Necessary and Sufficient Criterion for Singular or Nonsingular of Diagonally Dominant Matrices

TL;DR

The paper tackles the classical problem of when diagonally dominant matrices are singular or nonsingular by building on Taussky’s theorem and reducing reducible matrices to irreducible Frobenius blocks. It develops a comprehensive similarity and unitary similarity framework for singular irreducible diagonally dominant matrices, culminating in a necessary-and-sufficient condition expressed as a consistent system of angle equations for the nonzero off-diagonal entries. A key outcome is that singularity of irreducible diagonally dominant matrices is characterized by both weak diagonal dominance and the solvability of the angle equations, enabling a concrete decision procedure. The analysis also connects these matrices to real doubly balanced forms and Markov-type structures, with clear applications to network dynamics and Kolmogorov differential equations.

Abstract

The problem of determining whether a diagonally dominant matrix is singular or nonsingular is a classical topic in matrix theory.

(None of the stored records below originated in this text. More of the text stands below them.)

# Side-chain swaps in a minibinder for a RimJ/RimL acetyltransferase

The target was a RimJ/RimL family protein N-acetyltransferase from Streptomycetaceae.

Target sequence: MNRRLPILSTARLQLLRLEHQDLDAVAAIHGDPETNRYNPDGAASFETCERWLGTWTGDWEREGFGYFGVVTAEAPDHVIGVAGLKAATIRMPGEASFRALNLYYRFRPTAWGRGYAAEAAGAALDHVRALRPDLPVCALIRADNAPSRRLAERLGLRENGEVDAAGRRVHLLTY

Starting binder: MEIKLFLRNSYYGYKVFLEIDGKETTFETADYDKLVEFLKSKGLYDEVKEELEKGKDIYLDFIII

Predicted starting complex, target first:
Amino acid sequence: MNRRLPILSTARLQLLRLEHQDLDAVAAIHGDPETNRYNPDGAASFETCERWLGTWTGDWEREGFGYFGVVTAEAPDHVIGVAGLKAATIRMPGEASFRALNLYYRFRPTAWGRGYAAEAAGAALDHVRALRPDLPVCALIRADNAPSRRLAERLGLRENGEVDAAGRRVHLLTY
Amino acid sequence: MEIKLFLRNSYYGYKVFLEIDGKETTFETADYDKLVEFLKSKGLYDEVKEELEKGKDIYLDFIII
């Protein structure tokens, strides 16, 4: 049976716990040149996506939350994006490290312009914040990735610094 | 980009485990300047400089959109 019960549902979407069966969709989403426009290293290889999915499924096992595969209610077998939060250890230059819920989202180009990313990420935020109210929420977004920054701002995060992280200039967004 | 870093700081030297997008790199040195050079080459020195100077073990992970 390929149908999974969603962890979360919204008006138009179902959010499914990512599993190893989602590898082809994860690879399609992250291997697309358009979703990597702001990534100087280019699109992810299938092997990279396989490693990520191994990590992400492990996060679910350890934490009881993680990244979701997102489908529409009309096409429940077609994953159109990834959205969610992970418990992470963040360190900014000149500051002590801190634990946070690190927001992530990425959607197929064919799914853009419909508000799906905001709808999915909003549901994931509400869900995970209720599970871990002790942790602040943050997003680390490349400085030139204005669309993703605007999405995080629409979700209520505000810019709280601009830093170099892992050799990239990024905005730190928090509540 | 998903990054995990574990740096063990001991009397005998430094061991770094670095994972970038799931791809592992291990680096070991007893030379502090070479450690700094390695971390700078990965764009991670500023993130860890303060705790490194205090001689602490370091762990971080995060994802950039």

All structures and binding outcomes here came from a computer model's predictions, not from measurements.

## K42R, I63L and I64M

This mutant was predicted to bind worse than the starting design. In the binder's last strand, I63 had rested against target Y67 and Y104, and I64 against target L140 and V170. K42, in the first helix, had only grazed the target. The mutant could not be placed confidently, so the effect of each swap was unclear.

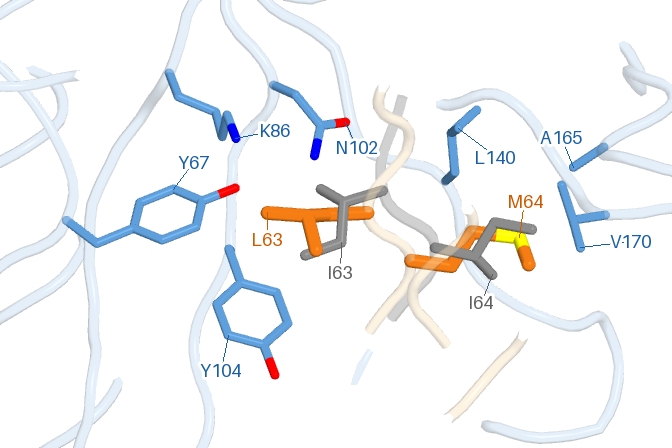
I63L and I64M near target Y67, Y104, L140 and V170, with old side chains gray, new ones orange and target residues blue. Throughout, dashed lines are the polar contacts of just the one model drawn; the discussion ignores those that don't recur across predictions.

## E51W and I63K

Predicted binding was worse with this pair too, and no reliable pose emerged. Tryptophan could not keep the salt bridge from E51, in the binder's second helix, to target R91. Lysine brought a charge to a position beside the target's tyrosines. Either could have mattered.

This paper develops necessary and sufficient conditions for the singularity or nonsingularity of diagonally dominant matrices. Starting from Taussky's theorem, we establish a unified line of theory which reduces the general problem to the study of irreducible diagonally dominant matrices. A complete similarity and unitary similarity analysis is given for singular irreducible diagonally dominant matrices, leading to a necessary and sufficient condition expressed in terms of an angle equation system associated with the nonzero off-diagonal entries. Applications and motivations from network dynamical systems, affine multi-agent systems, and Kolmogorov differential equations are also discussed.